=== Section Start ===
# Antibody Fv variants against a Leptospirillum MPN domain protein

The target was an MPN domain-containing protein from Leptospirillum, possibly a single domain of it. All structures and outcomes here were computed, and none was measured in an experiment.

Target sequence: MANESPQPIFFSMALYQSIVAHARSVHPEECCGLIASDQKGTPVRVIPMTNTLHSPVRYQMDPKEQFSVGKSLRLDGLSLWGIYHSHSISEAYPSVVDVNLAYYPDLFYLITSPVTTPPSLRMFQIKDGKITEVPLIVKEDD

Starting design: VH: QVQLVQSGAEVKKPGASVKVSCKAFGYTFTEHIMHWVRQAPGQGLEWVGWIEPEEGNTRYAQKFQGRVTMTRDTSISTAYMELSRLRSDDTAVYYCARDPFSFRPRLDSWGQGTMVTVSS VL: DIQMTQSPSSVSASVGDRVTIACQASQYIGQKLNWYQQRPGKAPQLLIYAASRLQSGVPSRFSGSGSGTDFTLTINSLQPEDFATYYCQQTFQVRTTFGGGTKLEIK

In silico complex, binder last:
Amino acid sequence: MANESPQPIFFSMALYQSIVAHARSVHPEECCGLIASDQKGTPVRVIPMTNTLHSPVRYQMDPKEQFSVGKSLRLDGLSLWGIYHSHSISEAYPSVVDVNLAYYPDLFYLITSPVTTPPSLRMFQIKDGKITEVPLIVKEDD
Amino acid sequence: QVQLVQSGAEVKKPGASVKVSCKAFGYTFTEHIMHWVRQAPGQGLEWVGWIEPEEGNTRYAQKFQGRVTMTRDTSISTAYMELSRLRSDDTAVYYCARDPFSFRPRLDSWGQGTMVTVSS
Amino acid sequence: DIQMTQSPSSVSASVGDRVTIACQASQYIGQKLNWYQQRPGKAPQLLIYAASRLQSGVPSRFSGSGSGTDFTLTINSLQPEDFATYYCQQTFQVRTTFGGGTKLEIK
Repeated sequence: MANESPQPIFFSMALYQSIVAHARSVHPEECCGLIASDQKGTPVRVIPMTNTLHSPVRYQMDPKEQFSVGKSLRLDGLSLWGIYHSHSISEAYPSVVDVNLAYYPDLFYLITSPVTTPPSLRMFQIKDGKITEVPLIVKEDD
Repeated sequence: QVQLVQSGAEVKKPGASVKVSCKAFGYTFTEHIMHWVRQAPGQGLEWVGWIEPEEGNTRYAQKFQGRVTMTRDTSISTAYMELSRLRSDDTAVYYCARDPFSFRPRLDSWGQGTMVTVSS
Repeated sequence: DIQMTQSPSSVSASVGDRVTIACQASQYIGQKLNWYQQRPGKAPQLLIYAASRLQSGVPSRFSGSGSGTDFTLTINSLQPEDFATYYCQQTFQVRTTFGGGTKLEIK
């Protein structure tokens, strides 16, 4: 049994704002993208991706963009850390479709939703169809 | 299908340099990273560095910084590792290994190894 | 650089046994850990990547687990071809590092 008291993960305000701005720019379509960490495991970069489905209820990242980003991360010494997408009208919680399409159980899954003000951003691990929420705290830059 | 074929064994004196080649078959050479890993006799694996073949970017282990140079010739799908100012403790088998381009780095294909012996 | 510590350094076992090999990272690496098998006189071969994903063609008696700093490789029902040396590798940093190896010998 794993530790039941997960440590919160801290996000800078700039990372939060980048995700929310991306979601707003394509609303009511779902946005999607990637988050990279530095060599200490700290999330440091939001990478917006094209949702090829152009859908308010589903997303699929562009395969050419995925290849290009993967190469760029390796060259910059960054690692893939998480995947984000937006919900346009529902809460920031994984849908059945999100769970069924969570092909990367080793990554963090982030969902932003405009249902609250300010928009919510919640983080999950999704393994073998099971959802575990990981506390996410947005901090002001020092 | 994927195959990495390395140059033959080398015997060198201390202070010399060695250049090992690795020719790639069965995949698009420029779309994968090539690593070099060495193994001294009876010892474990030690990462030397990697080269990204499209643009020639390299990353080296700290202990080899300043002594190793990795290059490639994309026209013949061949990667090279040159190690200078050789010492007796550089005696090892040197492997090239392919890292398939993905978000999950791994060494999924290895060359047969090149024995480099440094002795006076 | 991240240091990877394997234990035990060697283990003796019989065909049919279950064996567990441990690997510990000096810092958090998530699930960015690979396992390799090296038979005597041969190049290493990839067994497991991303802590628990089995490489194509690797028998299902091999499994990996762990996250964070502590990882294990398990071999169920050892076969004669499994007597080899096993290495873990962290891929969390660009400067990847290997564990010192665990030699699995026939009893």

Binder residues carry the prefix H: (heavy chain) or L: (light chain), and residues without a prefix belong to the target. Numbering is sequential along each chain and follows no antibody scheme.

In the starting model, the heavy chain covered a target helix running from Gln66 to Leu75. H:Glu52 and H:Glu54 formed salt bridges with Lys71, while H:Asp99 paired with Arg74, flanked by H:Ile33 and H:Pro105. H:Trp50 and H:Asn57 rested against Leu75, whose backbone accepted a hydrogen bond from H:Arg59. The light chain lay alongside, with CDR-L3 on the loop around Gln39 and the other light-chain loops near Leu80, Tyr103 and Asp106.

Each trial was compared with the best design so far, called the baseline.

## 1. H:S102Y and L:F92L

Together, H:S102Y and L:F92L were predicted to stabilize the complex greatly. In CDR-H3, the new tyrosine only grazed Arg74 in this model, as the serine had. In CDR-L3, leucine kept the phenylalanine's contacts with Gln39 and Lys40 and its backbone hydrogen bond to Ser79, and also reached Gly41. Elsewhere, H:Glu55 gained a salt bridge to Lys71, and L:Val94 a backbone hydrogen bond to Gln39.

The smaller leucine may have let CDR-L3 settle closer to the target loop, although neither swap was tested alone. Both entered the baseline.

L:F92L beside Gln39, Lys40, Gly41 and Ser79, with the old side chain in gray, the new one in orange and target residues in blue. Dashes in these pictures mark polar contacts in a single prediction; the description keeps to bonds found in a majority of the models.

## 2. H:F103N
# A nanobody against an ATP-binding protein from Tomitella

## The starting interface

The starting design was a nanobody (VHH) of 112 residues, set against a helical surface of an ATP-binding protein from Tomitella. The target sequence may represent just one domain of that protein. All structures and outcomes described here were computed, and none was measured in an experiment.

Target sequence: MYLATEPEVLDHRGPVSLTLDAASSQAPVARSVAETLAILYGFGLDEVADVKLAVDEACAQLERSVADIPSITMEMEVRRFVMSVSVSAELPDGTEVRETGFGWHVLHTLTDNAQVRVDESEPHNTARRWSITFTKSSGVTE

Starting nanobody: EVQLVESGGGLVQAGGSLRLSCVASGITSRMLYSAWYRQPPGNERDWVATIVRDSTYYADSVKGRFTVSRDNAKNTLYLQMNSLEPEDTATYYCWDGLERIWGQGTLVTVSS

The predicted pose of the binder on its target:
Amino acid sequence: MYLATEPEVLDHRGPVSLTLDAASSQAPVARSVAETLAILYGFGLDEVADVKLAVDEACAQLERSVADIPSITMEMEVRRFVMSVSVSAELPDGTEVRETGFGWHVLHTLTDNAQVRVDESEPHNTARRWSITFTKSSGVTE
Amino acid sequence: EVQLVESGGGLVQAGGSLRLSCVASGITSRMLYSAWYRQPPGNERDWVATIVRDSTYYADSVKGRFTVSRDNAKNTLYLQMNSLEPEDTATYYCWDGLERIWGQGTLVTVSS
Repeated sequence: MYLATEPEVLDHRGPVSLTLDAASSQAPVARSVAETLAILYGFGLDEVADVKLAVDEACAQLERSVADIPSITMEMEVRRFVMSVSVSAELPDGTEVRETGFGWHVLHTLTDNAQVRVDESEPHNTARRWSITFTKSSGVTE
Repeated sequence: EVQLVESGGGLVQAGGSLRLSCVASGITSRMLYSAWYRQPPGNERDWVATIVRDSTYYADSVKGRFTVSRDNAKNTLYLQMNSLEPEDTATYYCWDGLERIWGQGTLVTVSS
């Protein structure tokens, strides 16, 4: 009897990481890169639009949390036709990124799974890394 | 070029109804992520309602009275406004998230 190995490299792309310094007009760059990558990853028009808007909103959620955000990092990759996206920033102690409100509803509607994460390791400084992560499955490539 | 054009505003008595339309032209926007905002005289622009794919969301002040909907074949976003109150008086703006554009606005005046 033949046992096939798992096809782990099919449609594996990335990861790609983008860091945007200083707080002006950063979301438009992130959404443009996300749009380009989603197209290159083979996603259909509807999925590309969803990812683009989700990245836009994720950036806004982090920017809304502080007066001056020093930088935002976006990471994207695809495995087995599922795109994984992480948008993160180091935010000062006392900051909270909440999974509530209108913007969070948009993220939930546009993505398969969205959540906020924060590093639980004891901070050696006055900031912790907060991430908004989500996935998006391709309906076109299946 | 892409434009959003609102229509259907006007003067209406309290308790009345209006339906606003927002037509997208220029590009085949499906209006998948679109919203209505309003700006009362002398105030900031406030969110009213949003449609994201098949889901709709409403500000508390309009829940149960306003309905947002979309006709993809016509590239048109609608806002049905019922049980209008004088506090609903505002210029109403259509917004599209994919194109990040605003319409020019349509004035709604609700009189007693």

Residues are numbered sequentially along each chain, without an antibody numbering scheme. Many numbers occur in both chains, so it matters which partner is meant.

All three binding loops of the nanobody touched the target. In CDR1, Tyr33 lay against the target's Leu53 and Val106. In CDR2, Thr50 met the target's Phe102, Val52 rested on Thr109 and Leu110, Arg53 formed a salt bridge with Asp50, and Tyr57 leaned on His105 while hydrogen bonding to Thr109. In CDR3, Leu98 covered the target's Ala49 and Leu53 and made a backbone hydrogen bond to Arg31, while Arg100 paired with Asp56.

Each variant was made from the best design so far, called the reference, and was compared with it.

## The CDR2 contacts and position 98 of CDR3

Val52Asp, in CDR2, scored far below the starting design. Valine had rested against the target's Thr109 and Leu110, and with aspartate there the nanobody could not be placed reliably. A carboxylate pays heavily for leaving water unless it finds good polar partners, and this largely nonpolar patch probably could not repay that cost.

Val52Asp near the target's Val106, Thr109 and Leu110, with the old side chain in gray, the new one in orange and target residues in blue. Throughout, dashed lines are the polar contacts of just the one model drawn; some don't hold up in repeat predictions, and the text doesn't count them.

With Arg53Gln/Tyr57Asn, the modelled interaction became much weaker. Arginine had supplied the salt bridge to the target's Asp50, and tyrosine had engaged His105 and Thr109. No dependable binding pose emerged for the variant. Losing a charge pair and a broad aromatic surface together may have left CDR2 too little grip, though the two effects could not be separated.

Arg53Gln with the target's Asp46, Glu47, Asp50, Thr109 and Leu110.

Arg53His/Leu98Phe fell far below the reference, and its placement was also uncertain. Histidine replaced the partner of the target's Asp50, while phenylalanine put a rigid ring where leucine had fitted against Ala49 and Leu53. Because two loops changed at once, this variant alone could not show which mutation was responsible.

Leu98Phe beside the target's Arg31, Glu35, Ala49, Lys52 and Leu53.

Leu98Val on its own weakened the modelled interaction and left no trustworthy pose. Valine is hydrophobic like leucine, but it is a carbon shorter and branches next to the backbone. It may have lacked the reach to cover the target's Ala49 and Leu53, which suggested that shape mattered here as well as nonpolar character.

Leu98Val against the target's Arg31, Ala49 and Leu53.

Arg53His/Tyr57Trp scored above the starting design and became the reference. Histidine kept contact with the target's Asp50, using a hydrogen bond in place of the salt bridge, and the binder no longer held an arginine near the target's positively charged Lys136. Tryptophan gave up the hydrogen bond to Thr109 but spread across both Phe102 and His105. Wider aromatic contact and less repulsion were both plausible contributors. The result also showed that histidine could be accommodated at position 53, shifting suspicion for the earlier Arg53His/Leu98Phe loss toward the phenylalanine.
=== Section End ===
Look through the data above and return exactly the lines from the one that contains "## The CDR2 contacts and position 98 of CDR3" to the one that contains "Val52Asp, in CDR2, scored", inclusive, with nothing else.

▶ [Task result]:
## The CDR2 contacts and position 98 of CDR3

Val52Asp, in CDR2, scored far below the starting design. Valine had rested against the target's Thr109 and Leu110, and with aspartate there the nanobody could not be placed reliably. A carboxylate pays heavily for leaving water unless it finds good polar partners, and this largely nonpolar patch probably could not repay that cost.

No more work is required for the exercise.